Unfortunately for my pride, the royalties are for sales of possibly the worst novel I've ever written. The book in question is Doctor Who: The Domino Effect, a rather witless alternate reality tale about an Earth where the invention of the computer has been deliberately suppressed. Of all the novels I've written in the past ten years, I find it embarrassing that my worst effort is the only generating royalties. Of course, the nine books I've produced for Black Flame were all on a flat-fee, no royalty basis, so that's a factor in the equation.
Apparently my Fiends of the Eastern Front novels are doing rather well for Black Flame, as evidenced by an interview with publisher Marc Gascoigne on the Emerald City website. You can see the whole interview by clicking the headline on this post, but this is the bit that's relevant to Fiends...
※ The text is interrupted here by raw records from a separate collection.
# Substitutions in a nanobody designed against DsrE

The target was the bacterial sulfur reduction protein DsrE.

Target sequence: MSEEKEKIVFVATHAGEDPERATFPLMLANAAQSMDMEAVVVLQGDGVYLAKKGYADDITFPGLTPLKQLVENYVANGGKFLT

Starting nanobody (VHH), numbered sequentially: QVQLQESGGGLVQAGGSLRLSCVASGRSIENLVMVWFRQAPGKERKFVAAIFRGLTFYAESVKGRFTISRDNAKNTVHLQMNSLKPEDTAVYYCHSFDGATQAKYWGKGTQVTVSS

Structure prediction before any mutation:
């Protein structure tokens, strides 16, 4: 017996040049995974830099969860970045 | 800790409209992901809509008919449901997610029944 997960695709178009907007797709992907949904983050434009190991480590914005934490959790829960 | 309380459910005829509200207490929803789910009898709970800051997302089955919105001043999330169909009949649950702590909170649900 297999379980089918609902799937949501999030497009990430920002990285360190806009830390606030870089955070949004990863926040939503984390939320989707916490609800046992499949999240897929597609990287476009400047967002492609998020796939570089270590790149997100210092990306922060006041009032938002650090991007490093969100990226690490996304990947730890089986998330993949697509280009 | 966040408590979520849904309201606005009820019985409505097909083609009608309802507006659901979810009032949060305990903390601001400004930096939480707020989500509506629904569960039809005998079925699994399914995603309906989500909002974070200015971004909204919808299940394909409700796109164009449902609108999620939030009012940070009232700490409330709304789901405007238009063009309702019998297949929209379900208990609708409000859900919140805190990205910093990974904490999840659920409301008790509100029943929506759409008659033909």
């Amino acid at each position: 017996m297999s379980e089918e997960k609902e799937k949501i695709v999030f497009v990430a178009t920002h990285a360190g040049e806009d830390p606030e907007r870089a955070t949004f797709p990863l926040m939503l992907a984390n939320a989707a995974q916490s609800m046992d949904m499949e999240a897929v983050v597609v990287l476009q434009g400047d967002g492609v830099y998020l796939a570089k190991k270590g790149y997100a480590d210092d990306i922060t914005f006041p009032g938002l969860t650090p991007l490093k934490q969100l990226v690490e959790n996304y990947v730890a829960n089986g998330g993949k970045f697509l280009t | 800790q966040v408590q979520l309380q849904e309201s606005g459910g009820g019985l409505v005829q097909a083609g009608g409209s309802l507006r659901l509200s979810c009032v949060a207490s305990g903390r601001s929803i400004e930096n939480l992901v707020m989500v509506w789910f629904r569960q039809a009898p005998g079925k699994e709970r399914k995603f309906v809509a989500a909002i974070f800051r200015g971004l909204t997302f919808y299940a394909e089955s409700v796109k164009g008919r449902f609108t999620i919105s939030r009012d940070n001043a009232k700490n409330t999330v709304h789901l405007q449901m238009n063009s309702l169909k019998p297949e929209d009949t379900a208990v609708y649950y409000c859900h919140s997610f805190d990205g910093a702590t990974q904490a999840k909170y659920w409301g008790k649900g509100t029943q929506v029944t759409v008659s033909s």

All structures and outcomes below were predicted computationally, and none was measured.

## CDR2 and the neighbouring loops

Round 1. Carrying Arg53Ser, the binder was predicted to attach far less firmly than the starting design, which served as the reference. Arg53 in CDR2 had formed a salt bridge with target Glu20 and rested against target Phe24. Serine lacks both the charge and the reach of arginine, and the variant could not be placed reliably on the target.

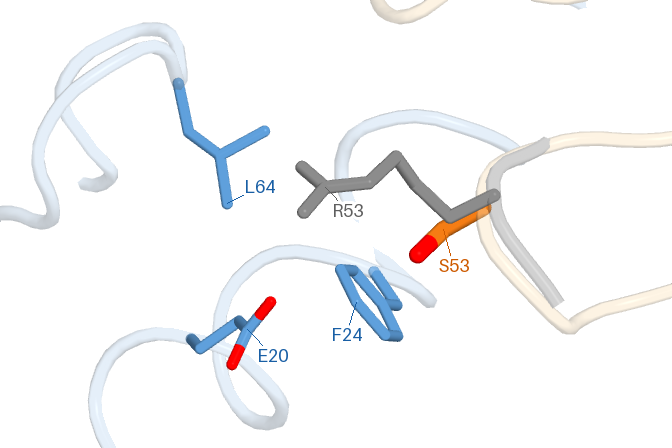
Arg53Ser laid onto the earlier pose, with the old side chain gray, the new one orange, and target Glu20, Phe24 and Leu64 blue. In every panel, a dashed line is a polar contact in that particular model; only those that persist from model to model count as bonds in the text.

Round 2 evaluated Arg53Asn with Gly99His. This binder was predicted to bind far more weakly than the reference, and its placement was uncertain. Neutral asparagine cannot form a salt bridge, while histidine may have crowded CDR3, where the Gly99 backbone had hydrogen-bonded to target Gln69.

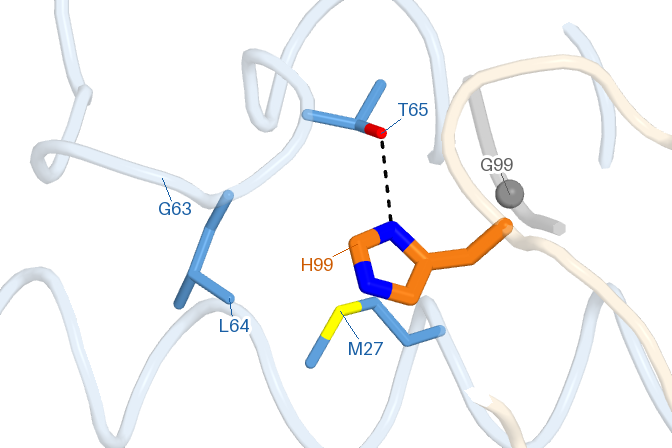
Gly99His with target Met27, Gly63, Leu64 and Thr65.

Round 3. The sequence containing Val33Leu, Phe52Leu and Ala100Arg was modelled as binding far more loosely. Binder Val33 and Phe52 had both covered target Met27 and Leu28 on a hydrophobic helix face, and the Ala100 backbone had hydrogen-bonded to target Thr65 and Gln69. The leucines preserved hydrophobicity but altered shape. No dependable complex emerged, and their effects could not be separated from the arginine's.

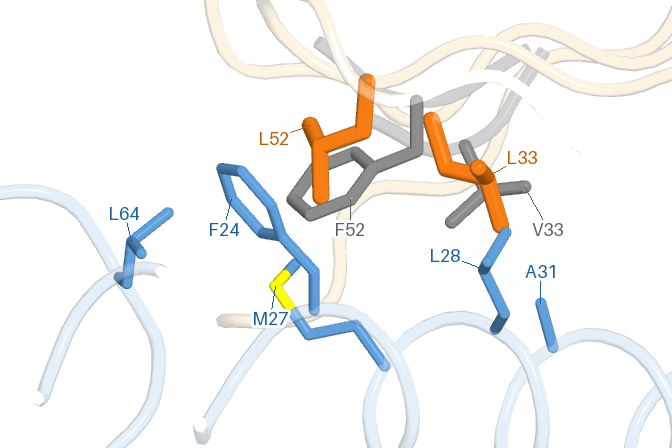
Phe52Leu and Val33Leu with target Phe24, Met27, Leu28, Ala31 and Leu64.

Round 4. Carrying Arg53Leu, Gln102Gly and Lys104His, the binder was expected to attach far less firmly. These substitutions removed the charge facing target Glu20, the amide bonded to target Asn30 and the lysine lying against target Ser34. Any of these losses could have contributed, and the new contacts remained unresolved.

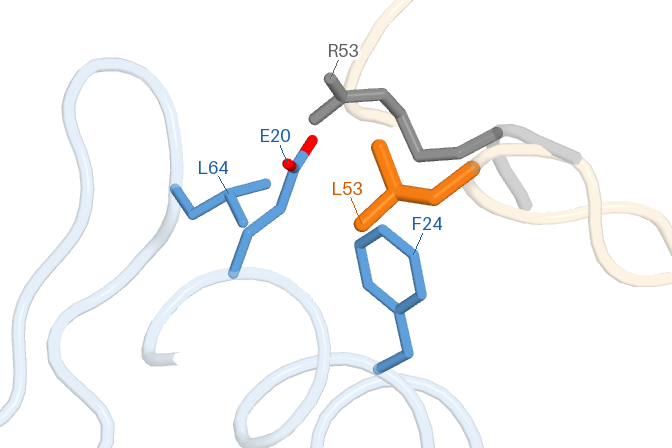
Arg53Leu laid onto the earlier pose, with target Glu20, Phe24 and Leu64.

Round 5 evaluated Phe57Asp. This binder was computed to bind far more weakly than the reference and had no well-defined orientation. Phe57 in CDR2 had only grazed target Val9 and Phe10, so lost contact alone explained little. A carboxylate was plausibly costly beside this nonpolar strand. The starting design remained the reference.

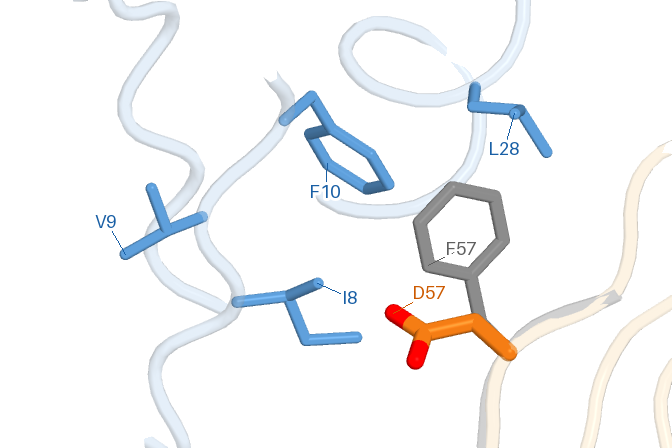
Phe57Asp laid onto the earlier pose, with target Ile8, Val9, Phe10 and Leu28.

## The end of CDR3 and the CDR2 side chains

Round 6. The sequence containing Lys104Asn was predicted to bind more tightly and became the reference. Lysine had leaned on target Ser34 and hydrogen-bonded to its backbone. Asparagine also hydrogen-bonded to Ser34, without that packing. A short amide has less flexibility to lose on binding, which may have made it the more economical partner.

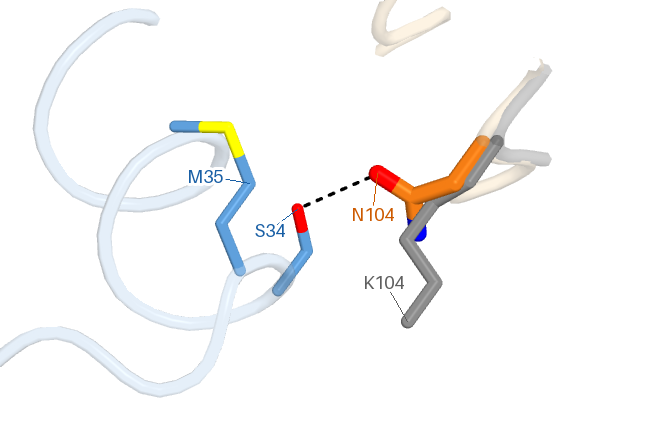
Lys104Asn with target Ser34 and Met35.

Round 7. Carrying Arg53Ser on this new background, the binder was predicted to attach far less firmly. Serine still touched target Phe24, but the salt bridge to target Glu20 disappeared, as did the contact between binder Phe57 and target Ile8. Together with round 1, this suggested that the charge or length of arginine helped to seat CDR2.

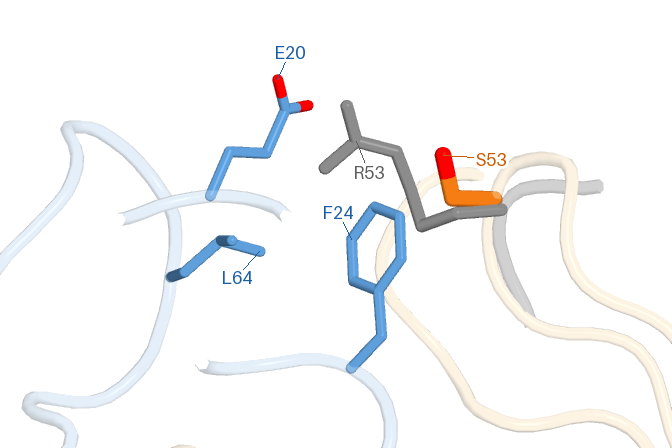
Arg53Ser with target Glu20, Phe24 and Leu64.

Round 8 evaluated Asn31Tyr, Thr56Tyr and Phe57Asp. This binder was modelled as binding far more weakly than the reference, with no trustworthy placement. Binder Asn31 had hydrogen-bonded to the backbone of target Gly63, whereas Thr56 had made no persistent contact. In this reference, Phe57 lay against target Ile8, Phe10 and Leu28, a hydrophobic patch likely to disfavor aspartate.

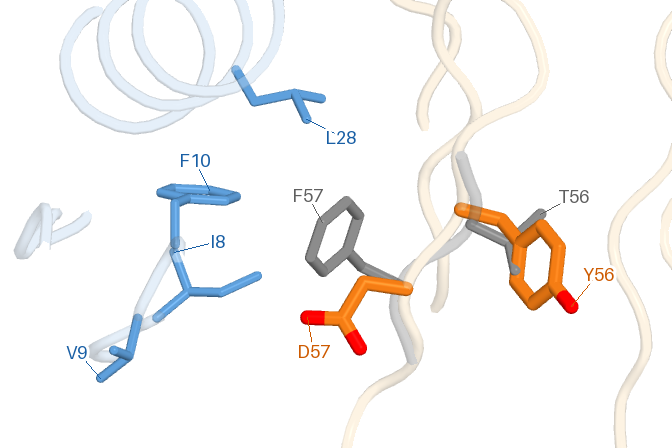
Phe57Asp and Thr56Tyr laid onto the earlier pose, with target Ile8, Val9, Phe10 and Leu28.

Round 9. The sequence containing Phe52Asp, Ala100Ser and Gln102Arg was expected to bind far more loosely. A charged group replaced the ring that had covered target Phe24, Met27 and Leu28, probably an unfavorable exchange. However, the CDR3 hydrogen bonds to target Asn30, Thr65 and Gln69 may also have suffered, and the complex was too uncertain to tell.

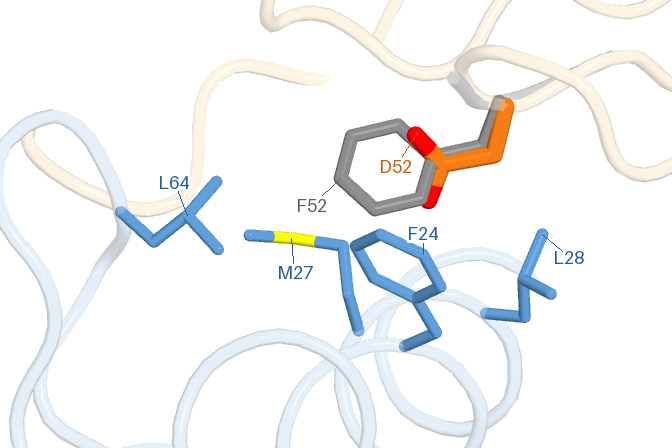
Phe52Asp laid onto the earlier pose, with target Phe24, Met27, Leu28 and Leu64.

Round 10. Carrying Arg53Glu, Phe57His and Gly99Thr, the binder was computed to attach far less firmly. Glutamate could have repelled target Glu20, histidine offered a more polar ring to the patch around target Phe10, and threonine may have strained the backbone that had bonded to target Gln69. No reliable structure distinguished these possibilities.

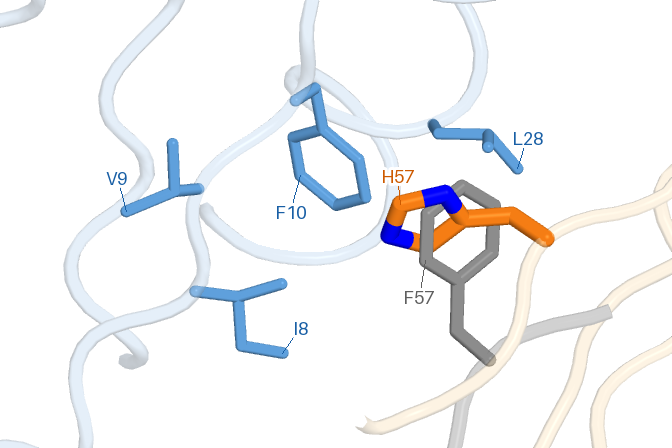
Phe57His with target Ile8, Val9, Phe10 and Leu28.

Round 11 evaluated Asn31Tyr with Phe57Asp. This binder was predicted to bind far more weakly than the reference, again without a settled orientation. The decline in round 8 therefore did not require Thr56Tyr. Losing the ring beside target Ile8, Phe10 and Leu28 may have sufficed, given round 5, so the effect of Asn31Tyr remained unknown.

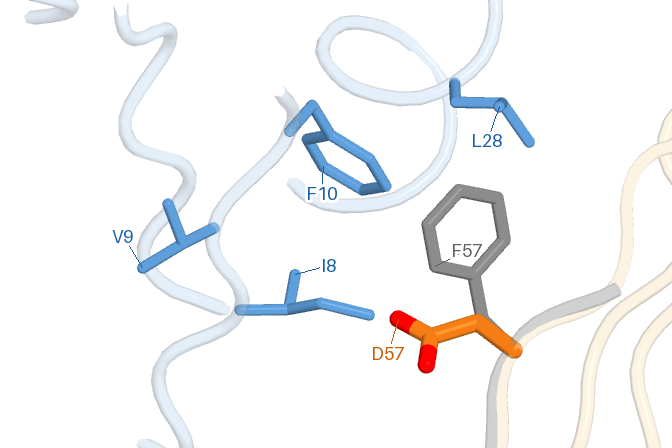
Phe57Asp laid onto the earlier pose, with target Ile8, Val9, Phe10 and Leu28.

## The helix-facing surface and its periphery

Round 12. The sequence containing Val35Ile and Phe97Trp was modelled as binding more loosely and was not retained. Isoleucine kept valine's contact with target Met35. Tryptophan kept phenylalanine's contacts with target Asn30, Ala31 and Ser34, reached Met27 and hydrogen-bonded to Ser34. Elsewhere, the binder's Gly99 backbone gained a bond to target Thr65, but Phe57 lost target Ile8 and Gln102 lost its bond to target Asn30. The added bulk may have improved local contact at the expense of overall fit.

"Black Flame’s biggest recent success has been the three-book Fiends of the Eastern Front series by David Bishop, where good old Sven Hassel-style WWII mayhem meets vampires, and goes for the jugular (sorry). It’s Commando war comics meets The Bloody Red Baron, and why not? It seems readers worldwide have got the joke and are clamoring for more, a noise most joyous to any publisher."
Just a shame I don't make royalties from this success, isn't it? Still, I knew the terms when I sign my contract, so moaning about it now does nobody any good. You never know, if the Fiends novels do well enough, Black Flame might decide to extend the franchise. Das Vampyr Boat, perhaps?